*REQUIREMENT*.
From the data that follows, copy every line holding the string "touches".

- - - - - - -

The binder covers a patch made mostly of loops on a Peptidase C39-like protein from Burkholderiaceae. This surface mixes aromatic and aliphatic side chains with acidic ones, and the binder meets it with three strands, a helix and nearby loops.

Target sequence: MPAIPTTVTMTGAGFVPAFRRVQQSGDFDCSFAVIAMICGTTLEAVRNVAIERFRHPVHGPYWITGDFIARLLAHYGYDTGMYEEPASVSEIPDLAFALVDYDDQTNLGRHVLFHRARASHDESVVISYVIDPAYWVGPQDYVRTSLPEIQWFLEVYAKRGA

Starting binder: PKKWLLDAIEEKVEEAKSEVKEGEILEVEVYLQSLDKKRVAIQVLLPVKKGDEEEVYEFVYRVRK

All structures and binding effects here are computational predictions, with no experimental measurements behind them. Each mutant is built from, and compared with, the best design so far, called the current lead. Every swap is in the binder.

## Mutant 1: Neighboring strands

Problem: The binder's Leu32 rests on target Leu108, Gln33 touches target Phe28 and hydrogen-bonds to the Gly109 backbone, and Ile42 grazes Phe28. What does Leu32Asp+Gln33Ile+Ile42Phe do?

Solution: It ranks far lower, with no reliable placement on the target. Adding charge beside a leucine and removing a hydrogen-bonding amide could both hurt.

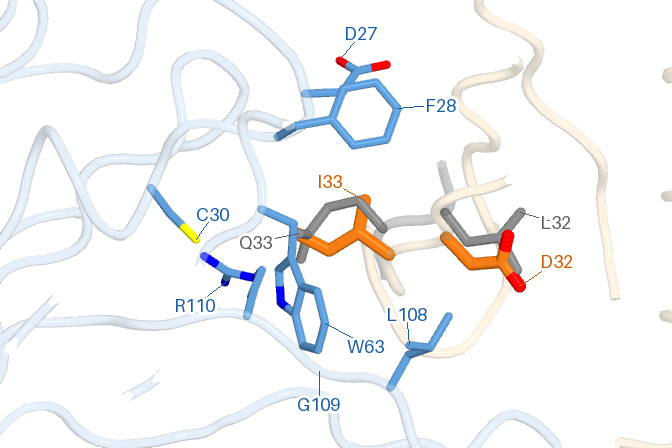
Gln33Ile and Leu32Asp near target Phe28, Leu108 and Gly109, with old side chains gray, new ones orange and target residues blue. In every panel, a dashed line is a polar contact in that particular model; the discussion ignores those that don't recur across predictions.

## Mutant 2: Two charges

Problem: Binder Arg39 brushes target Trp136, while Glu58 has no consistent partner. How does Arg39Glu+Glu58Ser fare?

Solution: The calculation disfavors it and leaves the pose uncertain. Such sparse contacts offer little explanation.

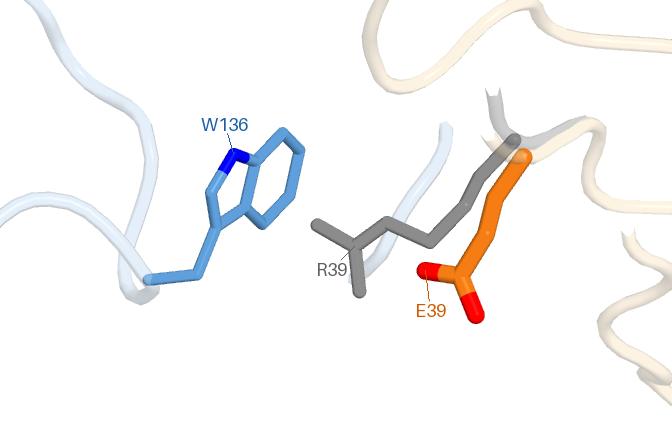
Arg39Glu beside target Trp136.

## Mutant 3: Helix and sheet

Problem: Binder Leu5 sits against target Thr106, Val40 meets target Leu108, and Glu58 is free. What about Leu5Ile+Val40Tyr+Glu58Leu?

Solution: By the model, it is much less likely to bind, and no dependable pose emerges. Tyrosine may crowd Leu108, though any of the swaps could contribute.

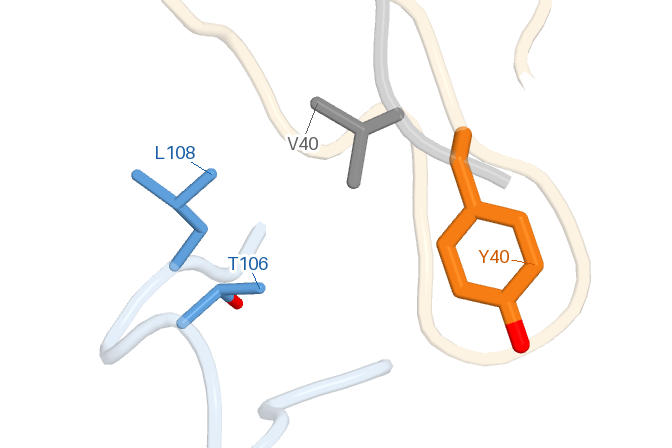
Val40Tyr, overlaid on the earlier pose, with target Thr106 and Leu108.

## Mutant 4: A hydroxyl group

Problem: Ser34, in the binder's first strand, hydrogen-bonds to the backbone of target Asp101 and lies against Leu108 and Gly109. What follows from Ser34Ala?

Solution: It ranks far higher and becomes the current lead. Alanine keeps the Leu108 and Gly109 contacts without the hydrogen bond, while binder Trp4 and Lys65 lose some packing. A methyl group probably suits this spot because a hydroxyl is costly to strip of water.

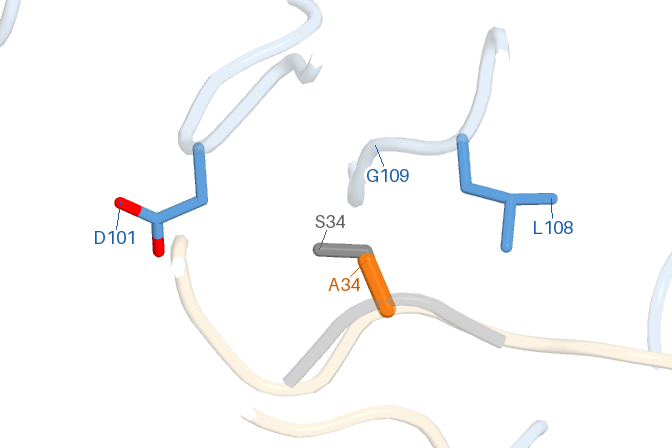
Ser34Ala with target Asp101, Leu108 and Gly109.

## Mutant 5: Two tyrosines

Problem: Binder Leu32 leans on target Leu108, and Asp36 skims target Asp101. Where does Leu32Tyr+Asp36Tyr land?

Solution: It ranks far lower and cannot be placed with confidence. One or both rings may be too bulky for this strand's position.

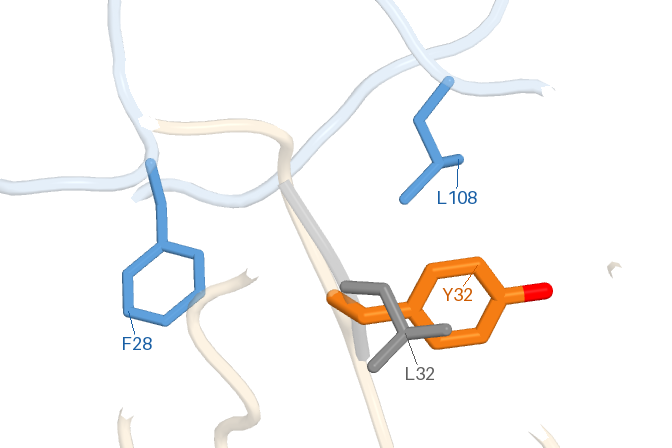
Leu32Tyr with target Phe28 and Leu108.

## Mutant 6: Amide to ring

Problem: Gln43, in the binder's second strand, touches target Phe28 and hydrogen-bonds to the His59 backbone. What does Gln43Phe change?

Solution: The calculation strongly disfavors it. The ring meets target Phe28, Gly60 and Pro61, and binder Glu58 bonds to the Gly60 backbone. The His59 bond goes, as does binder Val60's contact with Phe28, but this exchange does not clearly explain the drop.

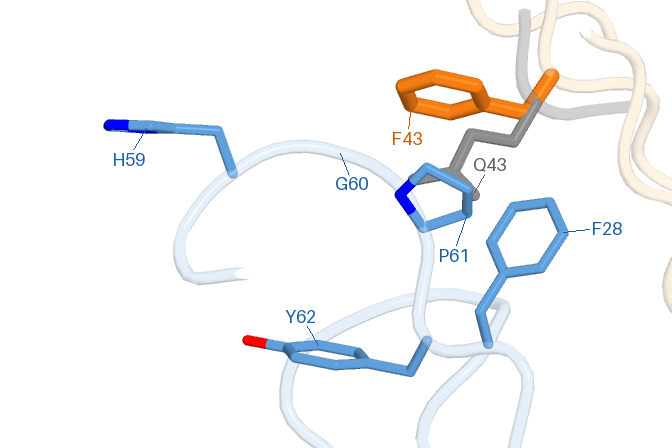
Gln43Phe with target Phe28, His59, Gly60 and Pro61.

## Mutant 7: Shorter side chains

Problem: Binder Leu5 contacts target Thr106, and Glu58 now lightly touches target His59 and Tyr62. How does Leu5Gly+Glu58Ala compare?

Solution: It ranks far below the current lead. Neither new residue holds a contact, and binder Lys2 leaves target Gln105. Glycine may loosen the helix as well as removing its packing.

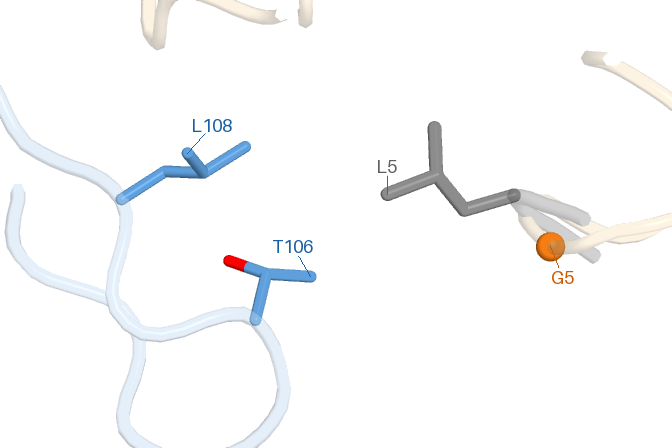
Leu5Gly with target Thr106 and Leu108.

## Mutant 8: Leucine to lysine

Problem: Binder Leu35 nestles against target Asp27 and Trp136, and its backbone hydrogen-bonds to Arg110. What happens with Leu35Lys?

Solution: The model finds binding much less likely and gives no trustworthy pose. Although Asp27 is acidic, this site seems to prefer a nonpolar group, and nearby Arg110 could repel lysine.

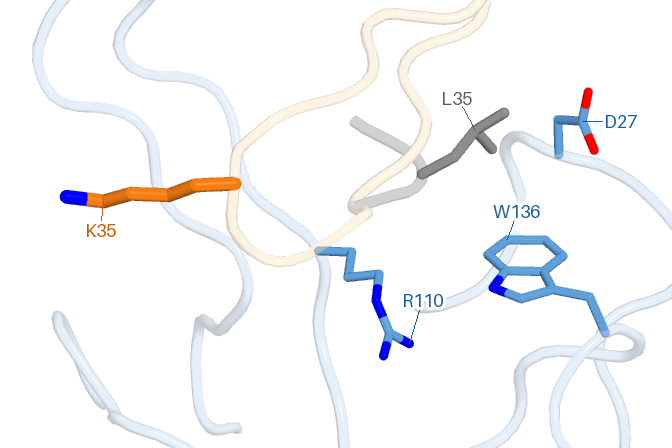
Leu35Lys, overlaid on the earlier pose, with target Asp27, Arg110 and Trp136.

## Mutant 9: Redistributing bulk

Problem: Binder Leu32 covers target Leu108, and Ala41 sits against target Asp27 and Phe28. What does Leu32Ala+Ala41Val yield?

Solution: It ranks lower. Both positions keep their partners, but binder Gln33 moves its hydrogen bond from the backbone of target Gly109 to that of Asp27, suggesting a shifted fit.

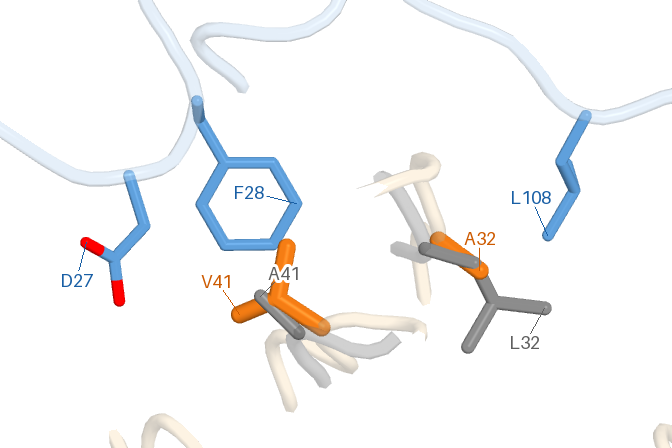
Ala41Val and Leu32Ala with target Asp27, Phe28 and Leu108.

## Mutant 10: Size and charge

- - - - - - -

*TASK RESPONSE*.
Problem: The binder's Leu32 rests on target Leu108, Gln33 touches target Phe28 and hydrogen-bonds to the Gly109 backbone, and Ile42 grazes Phe28. What does Leu32Asp+Gln33Ile+Ile42Phe do?
Problem: Gln43, in the binder's second strand, touches target Phe28 and hydrogen-bonds to the His59 backbone. What does Gln43Phe change?
Problem: Binder Leu5 contacts target Thr106, and Glu58 now lightly touches target His59 and Tyr62. How does Leu5Gly+Glu58Ala compare?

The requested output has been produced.